### WORK TASK
Copy every entry verbatim and skip the pictures.

(Entries taken from a collection)
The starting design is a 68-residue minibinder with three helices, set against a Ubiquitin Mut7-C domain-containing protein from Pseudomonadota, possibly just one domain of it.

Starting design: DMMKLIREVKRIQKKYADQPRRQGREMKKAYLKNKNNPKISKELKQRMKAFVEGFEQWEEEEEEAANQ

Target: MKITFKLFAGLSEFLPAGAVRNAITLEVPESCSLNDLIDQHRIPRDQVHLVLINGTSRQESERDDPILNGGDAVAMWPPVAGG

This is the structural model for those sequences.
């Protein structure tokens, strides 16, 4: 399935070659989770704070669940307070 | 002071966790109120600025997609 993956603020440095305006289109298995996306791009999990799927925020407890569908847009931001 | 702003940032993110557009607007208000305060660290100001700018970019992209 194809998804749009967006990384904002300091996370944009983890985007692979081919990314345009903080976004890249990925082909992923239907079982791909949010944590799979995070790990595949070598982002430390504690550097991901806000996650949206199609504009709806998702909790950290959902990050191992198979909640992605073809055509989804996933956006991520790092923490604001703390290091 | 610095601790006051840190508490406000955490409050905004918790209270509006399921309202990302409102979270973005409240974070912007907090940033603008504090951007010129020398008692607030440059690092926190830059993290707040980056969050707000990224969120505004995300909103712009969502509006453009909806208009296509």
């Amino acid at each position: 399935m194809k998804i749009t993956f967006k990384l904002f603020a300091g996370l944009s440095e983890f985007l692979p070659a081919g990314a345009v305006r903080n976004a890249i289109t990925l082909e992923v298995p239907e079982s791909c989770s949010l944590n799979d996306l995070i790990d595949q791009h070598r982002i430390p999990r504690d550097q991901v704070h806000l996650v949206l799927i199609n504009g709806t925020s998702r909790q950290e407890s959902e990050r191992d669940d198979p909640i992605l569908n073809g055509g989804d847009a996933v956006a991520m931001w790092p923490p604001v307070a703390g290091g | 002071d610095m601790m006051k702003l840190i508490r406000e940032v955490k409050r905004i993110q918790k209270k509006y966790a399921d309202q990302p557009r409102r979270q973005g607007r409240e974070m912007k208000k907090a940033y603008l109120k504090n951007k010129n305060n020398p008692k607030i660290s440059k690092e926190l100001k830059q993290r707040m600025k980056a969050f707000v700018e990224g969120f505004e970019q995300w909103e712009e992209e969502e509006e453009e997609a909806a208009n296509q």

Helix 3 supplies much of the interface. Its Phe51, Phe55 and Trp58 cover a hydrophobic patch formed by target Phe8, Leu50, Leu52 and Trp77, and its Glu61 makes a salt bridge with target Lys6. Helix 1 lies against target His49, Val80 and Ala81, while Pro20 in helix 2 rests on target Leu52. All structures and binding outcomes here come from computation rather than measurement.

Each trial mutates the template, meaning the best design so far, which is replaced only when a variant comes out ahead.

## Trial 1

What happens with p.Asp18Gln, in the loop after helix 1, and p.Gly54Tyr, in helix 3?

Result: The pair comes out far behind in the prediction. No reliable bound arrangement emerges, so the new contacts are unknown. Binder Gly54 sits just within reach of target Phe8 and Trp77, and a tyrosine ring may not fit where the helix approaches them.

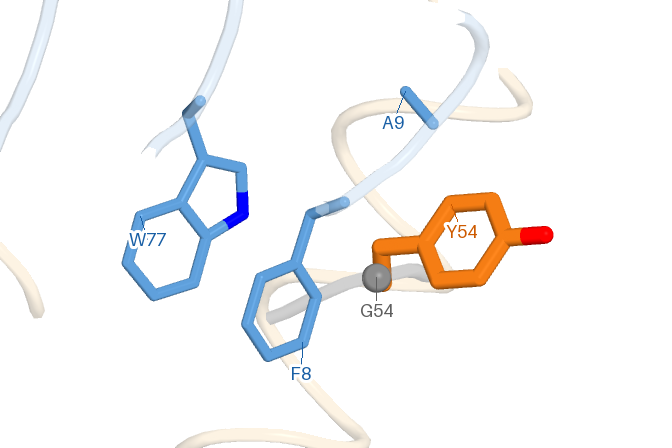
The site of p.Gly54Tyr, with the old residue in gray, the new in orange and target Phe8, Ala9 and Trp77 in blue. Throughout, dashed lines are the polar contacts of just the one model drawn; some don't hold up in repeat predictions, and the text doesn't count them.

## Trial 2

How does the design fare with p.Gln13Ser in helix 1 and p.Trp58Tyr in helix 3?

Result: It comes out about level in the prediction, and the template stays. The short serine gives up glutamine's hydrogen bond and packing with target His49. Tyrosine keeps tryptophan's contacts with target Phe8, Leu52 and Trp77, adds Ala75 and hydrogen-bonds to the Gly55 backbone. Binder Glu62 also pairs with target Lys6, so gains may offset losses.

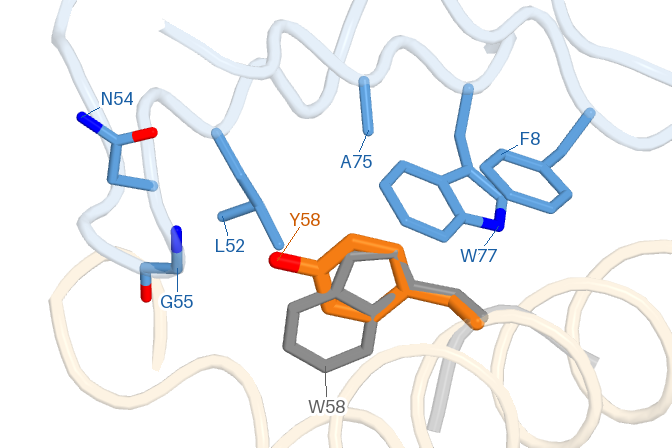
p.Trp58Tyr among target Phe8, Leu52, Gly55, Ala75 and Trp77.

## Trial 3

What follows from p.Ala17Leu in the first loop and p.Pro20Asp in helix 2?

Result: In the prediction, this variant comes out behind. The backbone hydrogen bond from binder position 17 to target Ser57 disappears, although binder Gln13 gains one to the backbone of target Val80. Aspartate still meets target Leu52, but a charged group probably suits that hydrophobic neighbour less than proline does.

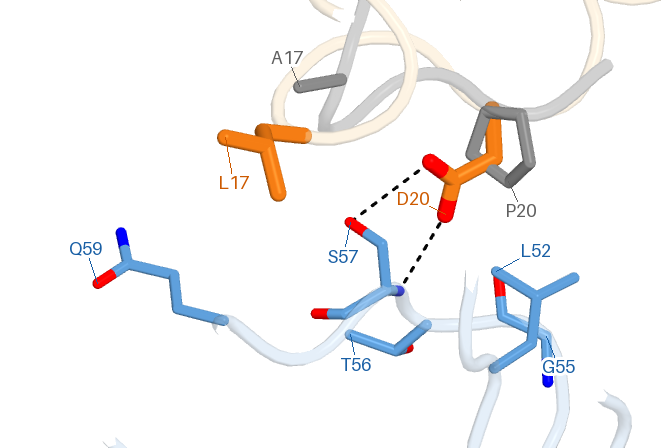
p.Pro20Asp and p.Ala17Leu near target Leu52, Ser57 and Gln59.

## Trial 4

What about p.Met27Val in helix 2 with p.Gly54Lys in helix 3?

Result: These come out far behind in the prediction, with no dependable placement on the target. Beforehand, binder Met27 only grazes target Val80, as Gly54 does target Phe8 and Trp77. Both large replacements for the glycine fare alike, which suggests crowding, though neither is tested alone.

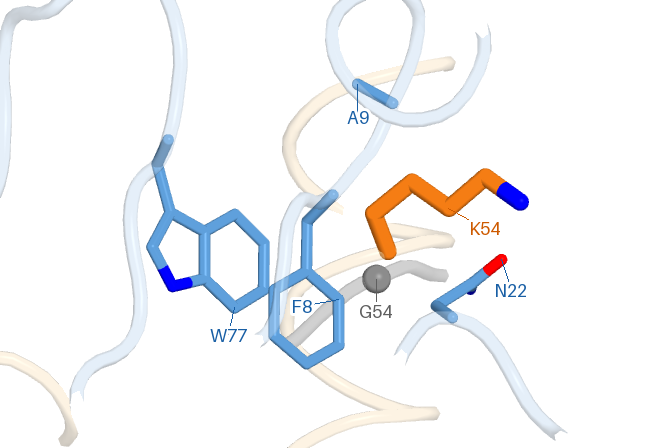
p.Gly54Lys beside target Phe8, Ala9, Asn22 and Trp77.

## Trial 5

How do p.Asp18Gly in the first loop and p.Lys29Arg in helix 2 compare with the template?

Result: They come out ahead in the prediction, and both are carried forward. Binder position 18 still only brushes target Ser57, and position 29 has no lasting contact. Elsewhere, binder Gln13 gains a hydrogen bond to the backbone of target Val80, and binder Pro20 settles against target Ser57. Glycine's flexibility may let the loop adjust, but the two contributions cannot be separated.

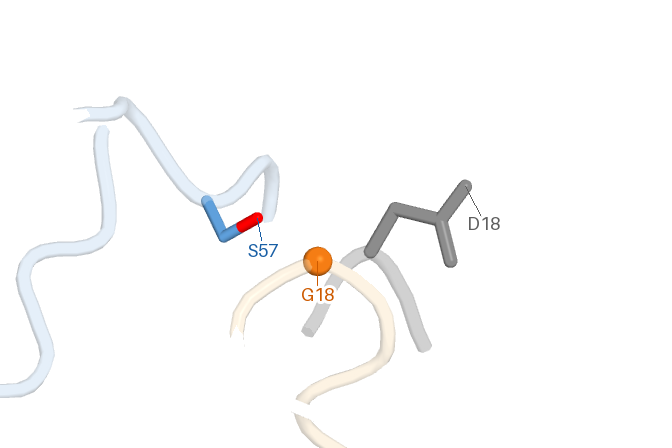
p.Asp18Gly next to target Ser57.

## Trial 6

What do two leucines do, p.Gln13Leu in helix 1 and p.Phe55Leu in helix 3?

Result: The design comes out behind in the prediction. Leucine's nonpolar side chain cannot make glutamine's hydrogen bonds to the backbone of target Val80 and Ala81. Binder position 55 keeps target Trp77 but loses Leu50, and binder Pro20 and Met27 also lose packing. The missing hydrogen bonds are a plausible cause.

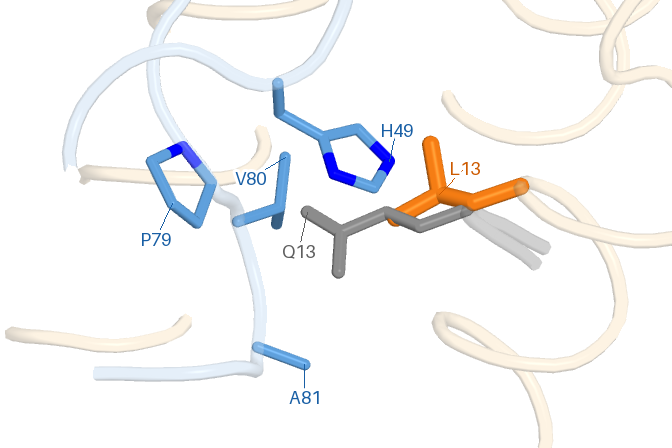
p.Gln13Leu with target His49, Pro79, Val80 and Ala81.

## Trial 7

### ANSWER TO THE EXERCISE
The starting design is a 68-residue minibinder with three helices, set against a Ubiquitin Mut7-C domain-containing protein from Pseudomonadota, possibly just one domain of it.

Starting design: DMMKLIREVKRIQKKYADQPRRQGREMKKAYLKNKNNPKISKELKQRMKAFVEGFEQWEEEEEEAANQ

Target: MKITFKLFAGLSEFLPAGAVRNAITLEVPESCSLNDLIDQHRIPRDQVHLVLINGTSRQESERDDPILNGGDAVAMWPPVAGG

This is the structural model for those sequences.
């Protein structure tokens, strides 16, 4: 399935070659989770704070669940307070 | 002071966790109120600025997609 993956603020440095305006289109298995996306791009999990799927925020407890569908847009931001 | 702003940032993110557009607007208000305060660290100001700018970019992209 194809998804749009967006990384904002300091996370944009983890985007692979081919990314345009903080976004890249990925082909992923239907079982791909949010944590799979995070790990595949070598982002430390504690550097991901806000996650949206199609504009709806998702909790950290959902990050191992198979909640992605073809055509989804996933956006991520790092923490604001703390290091 | 610095601790006051840190508490406000955490409050905004918790209270509006399921309202990302409102979270973005409240974070912007907090940033603008504090951007010129020398008692607030440059690092926190830059993290707040980056969050707000990224969120505004995300909103712009969502509006453009909806208009296509």
């Amino acid at each position: 399935m194809k998804i749009t993956f967006k990384l904002f603020a300091g996370l944009s440095e983890f985007l692979p070659a081919g990314a345009v305006r903080n976004a890249i289109t990925l082909e992923v298995p239907e079982s791909c989770s949010l944590n799979d996306l995070i790990d595949q791009h070598r982002i430390p999990r504690d550097q991901v704070h806000l996650v949206l799927i199609n504009g709806t925020s998702r909790q950290e407890s959902e990050r191992d669940d198979p909640i992605l569908n073809g055509g989804d847009a996933v956006a991520m931001w790092p923490p604001v307070a703390g290091g | 002071d610095m601790m006051k702003l840190i508490r406000e940032v955490k409050r905004i993110q918790k209270k509006y966790a399921d309202q990302p557009r409102r979270q973005g607007r409240e974070m912007k208000k907090a940033y603008l109120k504090n951007k010129n305060n020398p008692k607030i660290s440059k690092e926190l100001k830059q993290r707040m600025k980056a969050f707000v700018e990224g969120f505004e970019q995300w909103e712009e992209e969502e509006e453009e997609a909806a208009n296509q």

Helix 3 supplies much of the interface. Its Phe51, Phe55 and Trp58 cover a hydrophobic patch formed by target Phe8, Leu50, Leu52 and Trp77, and its Glu61 makes a salt bridge with target Lys6. Helix 1 lies against target His49, Val80 and Ala81, while Pro20 in helix 2 rests on target Leu52. All structures and binding outcomes here come from computation rather than measurement.

Each trial mutates the template, meaning the best design so far, which is replaced only when a variant comes out ahead.

## Trial 1

What happens with p.Asp18Gln, in the loop after helix 1, and p.Gly54Tyr, in helix 3?

Result: The pair comes out far behind in the prediction. No reliable bound arrangement emerges, so the new contacts are unknown. Binder Gly54 sits just within reach of target Phe8 and Trp77, and a tyrosine ring may not fit where the helix approaches them.

The site of p.Gly54Tyr, with the old residue in gray, the new in orange and target Phe8, Ala9 and Trp77 in blue. Throughout, dashed lines are the polar contacts of just the one model drawn; some don't hold up in repeat predictions, and the text doesn't count them.

## Trial 2

How does the design fare with p.Gln13Ser in helix 1 and p.Trp58Tyr in helix 3?

Result: It comes out about level in the prediction, and the template stays. The short serine gives up glutamine's hydrogen bond and packing with target His49. Tyrosine keeps tryptophan's contacts with target Phe8, Leu52 and Trp77, adds Ala75 and hydrogen-bonds to the Gly55 backbone. Binder Glu62 also pairs with target Lys6, so gains may offset losses.

p.Trp58Tyr among target Phe8, Leu52, Gly55, Ala75 and Trp77.

## Trial 3

What follows from p.Ala17Leu in the first loop and p.Pro20Asp in helix 2?

Result: In the prediction, this variant comes out behind. The backbone hydrogen bond from binder position 17 to target Ser57 disappears, although binder Gln13 gains one to the backbone of target Val80. Aspartate still meets target Leu52, but a charged group probably suits that hydrophobic neighbour less than proline does.

p.Pro20Asp and p.Ala17Leu near target Leu52, Ser57 and Gln59.

## Trial 4

What about p.Met27Val in helix 2 with p.Gly54Lys in helix 3?

Result: These come out far behind in the prediction, with no dependable placement on the target. Beforehand, binder Met27 only grazes target Val80, as Gly54 does target Phe8 and Trp77. Both large replacements for the glycine fare alike, which suggests crowding, though neither is tested alone.

p.Gly54Lys beside target Phe8, Ala9, Asn22 and Trp77.

## Trial 5

How do p.Asp18Gly in the first loop and p.Lys29Arg in helix 2 compare with the template?

Result: They come out ahead in the prediction, and both are carried forward. Binder position 18 still only brushes target Ser57, and position 29 has no lasting contact. Elsewhere, binder Gln13 gains a hydrogen bond to the backbone of target Val80, and binder Pro20 settles against target Ser57. Glycine's flexibility may let the loop adjust, but the two contributions cannot be separated.

p.Asp18Gly next to target Ser57.

## Trial 6

What do two leucines do, p.Gln13Leu in helix 1 and p.Phe55Leu in helix 3?

Result: The design comes out behind in the prediction. Leucine's nonpolar side chain cannot make glutamine's hydrogen bonds to the backbone of target Val80 and Ala81. Binder position 55 keeps target Trp77 but loses Leu50, and binder Pro20 and Met27 also lose packing. The missing hydrogen bonds are a plausible cause.

p.Gln13Leu with target His49, Pro79, Val80 and Ala81.

## Trial 7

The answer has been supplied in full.